Comme tant d'autres, il passe peu en radios, en web radios, à la télé, mais on finit par se dire qu'avec son esprit définitivement inclassable, un mélange de flamboyance et une façon d'en faire des tonnes, influencé par Pasolini et Poulenc, il l'a un peu cherché. Restent ses chansons aigres-douces, du 'Sexe triste' à 'Aucune Importance' et ses prestations scéniques troublantes, souvent sans micro, dans des théâtres et des cabarets sortis d'un film d'auteur des années 70. Et les clips, avec leurs forêts, leurs crépuscules. L'année 2016 aura été prolifique pour Jann Halexander. Sortie de plusieurs clips : 'Papa, Mum', 'Pars et Gogo II' (avec la comédienne Cécile Goguely), 'Les Couleurs de l'Automne' (une reprise de Vincent Ahn).
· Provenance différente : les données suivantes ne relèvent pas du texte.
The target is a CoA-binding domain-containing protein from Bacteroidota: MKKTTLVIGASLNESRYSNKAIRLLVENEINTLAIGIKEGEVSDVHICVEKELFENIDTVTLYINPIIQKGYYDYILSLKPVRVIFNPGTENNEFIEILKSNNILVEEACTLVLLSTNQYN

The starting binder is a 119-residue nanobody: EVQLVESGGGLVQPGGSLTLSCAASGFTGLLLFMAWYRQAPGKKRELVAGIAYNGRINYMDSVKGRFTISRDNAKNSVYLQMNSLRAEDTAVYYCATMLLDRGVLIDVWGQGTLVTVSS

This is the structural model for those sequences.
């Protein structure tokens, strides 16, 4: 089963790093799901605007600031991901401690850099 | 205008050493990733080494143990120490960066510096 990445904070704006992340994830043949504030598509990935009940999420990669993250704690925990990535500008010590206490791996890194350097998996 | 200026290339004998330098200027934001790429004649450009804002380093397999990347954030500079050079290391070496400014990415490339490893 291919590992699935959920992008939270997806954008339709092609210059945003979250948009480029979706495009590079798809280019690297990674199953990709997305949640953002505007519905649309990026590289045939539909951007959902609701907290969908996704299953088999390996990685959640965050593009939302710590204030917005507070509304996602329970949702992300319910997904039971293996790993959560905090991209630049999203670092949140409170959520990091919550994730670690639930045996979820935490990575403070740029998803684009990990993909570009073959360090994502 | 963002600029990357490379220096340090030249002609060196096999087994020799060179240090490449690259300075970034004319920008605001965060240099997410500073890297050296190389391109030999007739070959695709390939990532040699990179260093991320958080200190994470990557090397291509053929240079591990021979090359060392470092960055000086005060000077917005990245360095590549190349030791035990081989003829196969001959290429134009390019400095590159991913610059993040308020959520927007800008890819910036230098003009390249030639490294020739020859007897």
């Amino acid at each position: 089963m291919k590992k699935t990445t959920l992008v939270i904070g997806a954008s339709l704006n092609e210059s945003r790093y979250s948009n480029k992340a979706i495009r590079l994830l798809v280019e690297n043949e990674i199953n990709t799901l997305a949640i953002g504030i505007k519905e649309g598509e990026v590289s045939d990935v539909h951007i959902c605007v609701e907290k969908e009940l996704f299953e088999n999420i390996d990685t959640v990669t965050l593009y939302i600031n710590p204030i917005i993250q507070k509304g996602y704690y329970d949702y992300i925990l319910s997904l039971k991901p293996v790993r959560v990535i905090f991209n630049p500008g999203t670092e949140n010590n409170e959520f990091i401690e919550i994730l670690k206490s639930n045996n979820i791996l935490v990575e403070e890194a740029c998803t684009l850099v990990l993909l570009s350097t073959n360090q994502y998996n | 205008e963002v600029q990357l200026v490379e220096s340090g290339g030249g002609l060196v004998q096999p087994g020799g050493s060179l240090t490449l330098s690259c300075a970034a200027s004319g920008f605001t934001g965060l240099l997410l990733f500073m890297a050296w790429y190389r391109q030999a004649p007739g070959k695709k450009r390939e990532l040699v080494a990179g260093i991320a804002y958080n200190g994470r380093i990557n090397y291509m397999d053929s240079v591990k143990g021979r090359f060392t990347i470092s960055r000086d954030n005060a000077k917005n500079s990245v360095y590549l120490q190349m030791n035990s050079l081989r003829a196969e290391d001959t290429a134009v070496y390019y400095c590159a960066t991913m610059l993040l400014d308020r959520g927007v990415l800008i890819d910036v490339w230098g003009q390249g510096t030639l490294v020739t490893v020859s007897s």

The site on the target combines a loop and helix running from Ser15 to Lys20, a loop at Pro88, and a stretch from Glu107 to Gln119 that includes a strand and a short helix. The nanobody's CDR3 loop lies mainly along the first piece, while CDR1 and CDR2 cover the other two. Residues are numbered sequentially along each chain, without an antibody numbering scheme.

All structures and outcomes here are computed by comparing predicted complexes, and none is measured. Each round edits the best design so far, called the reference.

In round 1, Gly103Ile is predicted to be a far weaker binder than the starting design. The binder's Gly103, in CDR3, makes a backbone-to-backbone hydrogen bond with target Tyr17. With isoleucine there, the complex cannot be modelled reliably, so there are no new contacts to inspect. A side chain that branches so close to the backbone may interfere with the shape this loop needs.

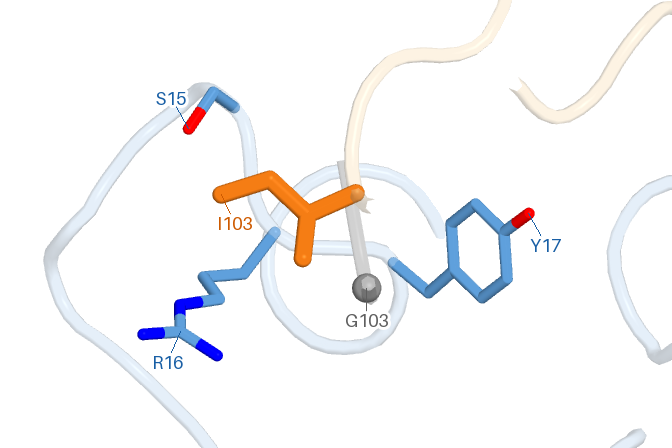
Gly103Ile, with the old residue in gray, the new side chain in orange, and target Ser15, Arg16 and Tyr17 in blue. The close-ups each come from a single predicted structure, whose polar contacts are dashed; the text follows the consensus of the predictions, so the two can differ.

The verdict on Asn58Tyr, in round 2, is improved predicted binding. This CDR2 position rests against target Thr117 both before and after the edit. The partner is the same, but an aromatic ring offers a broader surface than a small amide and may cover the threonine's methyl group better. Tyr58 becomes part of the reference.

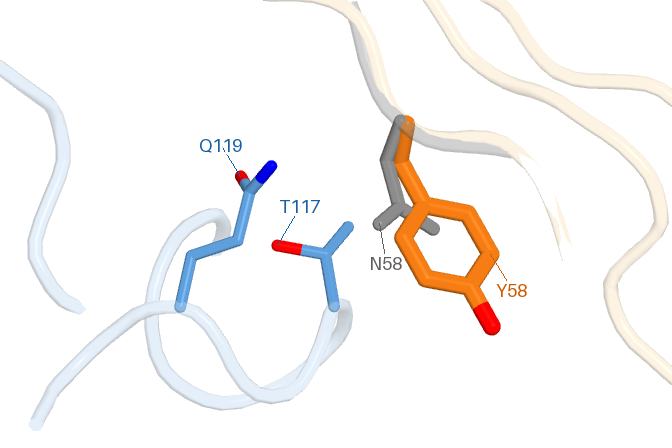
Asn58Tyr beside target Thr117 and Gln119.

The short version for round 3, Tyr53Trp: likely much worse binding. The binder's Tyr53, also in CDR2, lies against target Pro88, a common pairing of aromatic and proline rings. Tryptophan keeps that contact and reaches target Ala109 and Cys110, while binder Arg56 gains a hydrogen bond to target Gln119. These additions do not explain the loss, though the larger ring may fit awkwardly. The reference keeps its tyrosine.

Et puis le spectacle Affidavit : 13 dates pour un chanteur né un 13 septembre qui affiche 13 ans de carrière malgré tout, au compteur. 13 : son chiffre porte-bonheur comme semble l'indiquer la plaquette de présentation du spectacle ? En tout cas la dernière aura lieu le 8 octobre à Comédie Nation, à Paris, le chanteur sera accompagné par Sultana et Ouman Dee aux choeurs et Barbara Felettig à la guitare.